During the last couple of years there has been a tenfold increase in the number of vessels using the route, which shaves ten days off the time to sail between Rotterdam and Kobe, Japan compared to going through the Suez Canal. In 2012 46 vessels sailed the whole route, compared to 34 in 2011 and only four in 2010.
The NSR administration has received 391 applications to sail the route. 52 refusals have been given, the administration’s web site reads. Not all the vessels will be sailing the whole route between Europe and Asia, as also vessels operating on the western part of the route from Dudinka or Pevek to Murmansk are on the list over permits.
The sailing season started in the end of June with tankers leaving Murmansk for settlements along the coast.

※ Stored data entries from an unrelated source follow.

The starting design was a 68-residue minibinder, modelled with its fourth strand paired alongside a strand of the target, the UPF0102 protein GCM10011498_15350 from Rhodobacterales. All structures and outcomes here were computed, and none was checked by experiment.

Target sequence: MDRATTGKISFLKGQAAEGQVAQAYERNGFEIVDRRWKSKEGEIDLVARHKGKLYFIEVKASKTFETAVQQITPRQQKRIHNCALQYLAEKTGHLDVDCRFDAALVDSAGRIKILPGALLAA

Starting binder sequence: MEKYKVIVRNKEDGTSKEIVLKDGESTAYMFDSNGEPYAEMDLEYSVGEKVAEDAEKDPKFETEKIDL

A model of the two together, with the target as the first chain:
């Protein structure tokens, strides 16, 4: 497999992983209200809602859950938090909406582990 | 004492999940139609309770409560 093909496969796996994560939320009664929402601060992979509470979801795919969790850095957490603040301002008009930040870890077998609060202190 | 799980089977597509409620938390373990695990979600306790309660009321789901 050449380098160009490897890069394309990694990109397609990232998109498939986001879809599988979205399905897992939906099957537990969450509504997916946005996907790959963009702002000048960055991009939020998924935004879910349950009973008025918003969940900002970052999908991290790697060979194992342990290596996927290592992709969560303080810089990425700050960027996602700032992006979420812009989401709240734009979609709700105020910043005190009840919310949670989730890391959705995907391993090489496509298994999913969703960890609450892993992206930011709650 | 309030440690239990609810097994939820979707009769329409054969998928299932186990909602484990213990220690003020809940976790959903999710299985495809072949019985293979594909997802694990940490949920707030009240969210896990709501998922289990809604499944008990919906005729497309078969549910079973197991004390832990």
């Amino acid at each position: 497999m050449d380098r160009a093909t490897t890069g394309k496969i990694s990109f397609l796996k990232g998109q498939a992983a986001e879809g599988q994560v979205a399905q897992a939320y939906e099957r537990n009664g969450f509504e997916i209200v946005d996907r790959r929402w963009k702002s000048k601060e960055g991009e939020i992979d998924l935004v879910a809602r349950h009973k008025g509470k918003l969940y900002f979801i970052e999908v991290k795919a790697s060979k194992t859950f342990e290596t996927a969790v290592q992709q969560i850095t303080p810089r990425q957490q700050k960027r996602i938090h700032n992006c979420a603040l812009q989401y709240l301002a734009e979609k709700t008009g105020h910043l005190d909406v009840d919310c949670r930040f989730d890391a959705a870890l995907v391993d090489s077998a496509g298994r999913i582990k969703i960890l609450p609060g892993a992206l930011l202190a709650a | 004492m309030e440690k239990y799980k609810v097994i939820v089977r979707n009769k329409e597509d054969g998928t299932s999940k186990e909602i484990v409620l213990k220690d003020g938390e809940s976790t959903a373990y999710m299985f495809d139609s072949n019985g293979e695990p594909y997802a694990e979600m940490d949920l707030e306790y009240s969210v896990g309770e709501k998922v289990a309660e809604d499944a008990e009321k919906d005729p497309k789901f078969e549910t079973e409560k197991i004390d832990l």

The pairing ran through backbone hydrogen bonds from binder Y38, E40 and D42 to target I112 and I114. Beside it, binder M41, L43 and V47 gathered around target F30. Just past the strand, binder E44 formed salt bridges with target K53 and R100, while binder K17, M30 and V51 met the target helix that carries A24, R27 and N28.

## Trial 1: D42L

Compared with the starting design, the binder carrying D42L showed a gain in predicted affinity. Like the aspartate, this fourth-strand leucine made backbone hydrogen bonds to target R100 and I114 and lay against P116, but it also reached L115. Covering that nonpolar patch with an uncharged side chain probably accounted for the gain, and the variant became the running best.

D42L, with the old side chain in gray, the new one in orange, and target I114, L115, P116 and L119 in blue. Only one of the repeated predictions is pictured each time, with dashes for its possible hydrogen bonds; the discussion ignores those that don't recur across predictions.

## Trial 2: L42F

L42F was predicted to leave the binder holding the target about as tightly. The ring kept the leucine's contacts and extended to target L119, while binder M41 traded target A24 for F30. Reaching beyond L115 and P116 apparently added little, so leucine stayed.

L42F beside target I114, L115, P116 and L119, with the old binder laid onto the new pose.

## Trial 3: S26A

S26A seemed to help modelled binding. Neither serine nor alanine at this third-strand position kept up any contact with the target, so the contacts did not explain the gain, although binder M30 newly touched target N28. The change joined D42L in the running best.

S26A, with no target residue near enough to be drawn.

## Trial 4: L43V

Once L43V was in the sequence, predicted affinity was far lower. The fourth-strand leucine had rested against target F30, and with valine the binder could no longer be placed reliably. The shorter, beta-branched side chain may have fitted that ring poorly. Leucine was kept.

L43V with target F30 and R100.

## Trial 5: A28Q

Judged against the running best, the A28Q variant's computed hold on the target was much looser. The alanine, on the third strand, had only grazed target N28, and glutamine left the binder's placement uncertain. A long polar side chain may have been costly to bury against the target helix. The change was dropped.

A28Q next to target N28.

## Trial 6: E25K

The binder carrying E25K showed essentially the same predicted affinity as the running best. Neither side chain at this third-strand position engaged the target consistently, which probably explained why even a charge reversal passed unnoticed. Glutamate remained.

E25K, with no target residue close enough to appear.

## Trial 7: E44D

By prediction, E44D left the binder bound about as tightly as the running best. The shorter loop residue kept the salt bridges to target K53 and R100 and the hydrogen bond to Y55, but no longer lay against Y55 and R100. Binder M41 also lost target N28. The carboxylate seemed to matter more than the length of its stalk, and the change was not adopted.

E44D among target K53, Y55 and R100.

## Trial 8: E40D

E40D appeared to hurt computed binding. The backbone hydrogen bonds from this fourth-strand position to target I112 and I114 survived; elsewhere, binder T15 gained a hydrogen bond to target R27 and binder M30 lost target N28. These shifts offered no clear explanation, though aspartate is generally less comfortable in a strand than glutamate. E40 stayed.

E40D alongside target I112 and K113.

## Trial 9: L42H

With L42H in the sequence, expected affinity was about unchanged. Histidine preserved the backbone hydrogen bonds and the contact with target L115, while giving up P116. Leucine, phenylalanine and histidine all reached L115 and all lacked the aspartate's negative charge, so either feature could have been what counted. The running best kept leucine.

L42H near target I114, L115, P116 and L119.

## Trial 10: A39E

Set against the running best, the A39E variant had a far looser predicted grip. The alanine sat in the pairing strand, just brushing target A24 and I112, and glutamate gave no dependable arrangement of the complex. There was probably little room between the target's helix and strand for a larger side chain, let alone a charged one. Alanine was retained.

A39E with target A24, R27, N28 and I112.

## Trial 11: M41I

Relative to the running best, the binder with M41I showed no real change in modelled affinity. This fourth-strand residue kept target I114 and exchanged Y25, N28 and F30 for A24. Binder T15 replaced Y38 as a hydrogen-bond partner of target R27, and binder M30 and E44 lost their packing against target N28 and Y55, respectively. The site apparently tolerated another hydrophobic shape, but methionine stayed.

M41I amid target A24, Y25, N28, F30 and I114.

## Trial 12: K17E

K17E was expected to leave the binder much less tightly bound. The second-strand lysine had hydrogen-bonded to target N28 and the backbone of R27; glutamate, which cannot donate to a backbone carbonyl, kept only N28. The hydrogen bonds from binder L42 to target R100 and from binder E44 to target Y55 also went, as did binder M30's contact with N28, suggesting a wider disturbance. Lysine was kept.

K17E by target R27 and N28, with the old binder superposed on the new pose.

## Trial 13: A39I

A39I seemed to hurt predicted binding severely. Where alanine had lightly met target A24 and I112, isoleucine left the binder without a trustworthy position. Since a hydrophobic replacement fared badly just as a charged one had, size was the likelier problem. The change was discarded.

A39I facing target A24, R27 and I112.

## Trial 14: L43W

The first vessel to sail in transit between Europe and Asia was the bulk carrier “Nordic Orion”, carrying 66.000 tons of iron ore concentrate to a port in China, Rosatomflot’s web site reads.
The total cargo transported on the NSR last year was 1 261 545 tons – a 53 percent increase from 2011, when 820 789 tons was shipped on the route. According to conservative estimates the amount will grow to 1,5 million tons in 2013.
The amount of cargo transported through the NSR is expected to increase considerably within the next decade. “A figure around 10 million tons is absolutely normal, it may even be more”, said Prime Minister Dmitry Medvedev during the Barents Summit in Kirkenes in the beginning of June.